Nur soviel: als echter Amerikaner setzt der Autor auf Harmonie. Vielleicht als sympathische Verbeugung vor seinem ersten Erfolgsroman (Traumjäger und Goldpfote) spielt eine kleine graue Katze, wie schon im ersten Band, in den Verwicklungen ihre nicht unerhebliche Rolle. Im Übrigen bleibt nur, von der gekonnten Prosa des Autors weitere Zeilen zu zitieren. Wohlgemerkt nicht in ihrer Reihenfolge, damit das Geheimnis gehütet bleibt.

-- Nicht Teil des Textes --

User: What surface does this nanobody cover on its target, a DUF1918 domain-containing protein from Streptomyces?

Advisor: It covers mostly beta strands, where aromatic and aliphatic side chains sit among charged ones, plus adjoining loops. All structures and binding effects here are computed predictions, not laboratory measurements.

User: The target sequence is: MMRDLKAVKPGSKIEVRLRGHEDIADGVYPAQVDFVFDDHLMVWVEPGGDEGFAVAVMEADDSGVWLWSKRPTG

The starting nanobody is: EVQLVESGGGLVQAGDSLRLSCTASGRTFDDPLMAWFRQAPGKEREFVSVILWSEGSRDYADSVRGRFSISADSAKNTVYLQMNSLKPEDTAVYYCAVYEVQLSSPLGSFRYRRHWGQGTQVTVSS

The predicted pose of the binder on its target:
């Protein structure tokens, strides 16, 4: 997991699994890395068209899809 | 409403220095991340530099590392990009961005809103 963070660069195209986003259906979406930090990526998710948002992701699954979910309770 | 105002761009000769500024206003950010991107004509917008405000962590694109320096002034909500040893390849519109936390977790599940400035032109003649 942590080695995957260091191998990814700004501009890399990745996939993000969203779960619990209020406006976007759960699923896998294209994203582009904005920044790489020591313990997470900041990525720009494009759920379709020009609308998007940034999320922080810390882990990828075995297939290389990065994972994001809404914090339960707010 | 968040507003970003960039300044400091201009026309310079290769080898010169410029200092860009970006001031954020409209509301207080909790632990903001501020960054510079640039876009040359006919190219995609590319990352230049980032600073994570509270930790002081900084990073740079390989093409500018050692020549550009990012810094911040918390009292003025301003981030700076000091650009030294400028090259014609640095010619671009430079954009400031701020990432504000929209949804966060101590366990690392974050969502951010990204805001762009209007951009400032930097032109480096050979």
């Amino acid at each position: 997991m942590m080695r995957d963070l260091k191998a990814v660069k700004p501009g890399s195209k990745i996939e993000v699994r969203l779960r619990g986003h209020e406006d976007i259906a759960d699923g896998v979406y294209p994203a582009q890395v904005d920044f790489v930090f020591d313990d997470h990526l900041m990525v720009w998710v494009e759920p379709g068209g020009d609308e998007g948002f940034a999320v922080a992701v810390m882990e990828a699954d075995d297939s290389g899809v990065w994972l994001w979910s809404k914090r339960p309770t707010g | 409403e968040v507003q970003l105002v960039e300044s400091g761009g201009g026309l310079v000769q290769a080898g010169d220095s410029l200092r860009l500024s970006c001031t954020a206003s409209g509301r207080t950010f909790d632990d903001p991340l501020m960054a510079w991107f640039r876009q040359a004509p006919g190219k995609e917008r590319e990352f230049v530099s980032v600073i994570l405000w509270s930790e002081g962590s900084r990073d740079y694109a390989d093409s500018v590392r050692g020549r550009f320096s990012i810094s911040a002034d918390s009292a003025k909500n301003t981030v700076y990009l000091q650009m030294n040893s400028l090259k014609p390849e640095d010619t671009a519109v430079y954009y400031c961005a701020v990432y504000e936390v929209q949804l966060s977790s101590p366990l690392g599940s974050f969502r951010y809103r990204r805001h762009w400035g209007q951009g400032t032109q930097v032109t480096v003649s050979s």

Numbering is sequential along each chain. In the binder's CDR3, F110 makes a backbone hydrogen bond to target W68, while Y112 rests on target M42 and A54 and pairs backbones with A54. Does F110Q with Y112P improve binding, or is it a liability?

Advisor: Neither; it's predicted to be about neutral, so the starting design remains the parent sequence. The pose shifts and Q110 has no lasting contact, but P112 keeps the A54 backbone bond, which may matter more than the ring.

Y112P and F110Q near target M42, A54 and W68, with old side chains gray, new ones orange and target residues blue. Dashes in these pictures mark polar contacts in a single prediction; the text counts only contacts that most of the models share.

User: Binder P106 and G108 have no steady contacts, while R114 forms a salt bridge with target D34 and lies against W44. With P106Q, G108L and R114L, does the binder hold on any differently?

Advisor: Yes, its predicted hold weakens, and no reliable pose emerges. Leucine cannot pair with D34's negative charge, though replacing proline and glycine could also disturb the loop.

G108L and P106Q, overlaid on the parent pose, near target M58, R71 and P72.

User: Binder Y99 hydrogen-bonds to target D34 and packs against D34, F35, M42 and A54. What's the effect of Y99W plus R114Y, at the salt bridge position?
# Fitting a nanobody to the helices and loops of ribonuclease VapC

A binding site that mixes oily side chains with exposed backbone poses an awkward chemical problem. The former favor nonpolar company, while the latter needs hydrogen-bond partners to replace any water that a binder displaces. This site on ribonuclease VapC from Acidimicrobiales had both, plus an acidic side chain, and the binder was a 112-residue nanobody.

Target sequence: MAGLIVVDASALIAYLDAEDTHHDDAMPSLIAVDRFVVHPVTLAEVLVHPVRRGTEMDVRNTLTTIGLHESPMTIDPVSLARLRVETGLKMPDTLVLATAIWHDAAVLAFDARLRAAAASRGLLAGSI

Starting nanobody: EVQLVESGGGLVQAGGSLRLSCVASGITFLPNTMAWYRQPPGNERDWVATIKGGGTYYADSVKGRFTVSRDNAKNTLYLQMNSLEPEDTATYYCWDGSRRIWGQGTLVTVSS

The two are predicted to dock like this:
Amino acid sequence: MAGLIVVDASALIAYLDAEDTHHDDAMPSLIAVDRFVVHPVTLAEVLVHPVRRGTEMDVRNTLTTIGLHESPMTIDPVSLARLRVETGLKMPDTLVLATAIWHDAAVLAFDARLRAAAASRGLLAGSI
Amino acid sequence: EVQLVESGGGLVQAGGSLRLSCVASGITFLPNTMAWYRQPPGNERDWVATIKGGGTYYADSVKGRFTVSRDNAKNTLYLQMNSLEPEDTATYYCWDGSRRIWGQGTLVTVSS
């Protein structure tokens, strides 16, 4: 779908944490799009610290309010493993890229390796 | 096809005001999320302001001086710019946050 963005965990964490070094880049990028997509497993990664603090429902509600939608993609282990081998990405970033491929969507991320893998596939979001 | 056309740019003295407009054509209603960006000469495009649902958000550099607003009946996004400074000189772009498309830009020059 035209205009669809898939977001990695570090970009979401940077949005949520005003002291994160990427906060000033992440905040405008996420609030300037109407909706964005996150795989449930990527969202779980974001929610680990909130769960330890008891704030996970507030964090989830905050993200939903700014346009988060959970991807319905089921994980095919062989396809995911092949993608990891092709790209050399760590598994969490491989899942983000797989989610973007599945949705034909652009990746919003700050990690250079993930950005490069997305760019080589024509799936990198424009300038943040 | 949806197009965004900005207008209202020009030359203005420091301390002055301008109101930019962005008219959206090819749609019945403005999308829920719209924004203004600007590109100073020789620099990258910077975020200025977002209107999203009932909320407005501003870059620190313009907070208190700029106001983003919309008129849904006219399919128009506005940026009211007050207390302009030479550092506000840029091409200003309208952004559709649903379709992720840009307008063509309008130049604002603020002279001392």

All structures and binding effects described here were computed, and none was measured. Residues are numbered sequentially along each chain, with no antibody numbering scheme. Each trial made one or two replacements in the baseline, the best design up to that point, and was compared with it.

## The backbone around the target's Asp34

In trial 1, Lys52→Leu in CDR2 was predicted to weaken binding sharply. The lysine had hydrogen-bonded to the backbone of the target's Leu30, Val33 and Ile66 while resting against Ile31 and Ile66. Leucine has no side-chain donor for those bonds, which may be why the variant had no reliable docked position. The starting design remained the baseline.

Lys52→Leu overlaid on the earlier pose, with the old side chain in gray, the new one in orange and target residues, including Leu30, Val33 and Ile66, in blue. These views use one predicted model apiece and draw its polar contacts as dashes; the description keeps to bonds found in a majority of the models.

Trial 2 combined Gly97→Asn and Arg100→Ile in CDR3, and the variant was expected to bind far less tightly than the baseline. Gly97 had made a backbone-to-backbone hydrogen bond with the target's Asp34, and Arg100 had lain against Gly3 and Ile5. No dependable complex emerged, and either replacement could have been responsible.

>>An einem seltsamen Ort bin ich, dachte er verwundert, in einer seltsamen Zeit. Ein Marschmann watet durch den Schnee von Erkynland, um einer Sitha zu helfen! Es müssen Sie-die-wachen-und-gestalten sein, die zuviel Farnbier getrunken haben.<<

>>Eigentlich ist es eine Art Magie – vielleicht die stärkste überhaupt, fuhr Morgenes fort. Lerne das, wenn du verstehen willst, was Macht bedeutet, Simon, mein Junge. Stopf dir nicht den Kopf voll mit Geplapper von Zaubersprüchen und Beschwörungen. Lerne erkennen, wie Lügen uns formen, wie sie ganze Königreiche formen.<<

>>Er würde in den Traum hineingehen, im herrlichen Asu’a wohnen und sein Gesicht in die lebendigen Bäche tauchen, die es durchzogen – und dann würden sie nicht mehr zu Staub werden. Er würde in Asu’a leben und nie mehr in diese dunkle, gespenstische Welt bröckelnder Schatten zurückkehren.<<

>>Und wer von uns möchte das nicht, von Zeit zu Zeit<<, seufzte ich damals. >>Die Pforten hierzu sind die Bücher<<.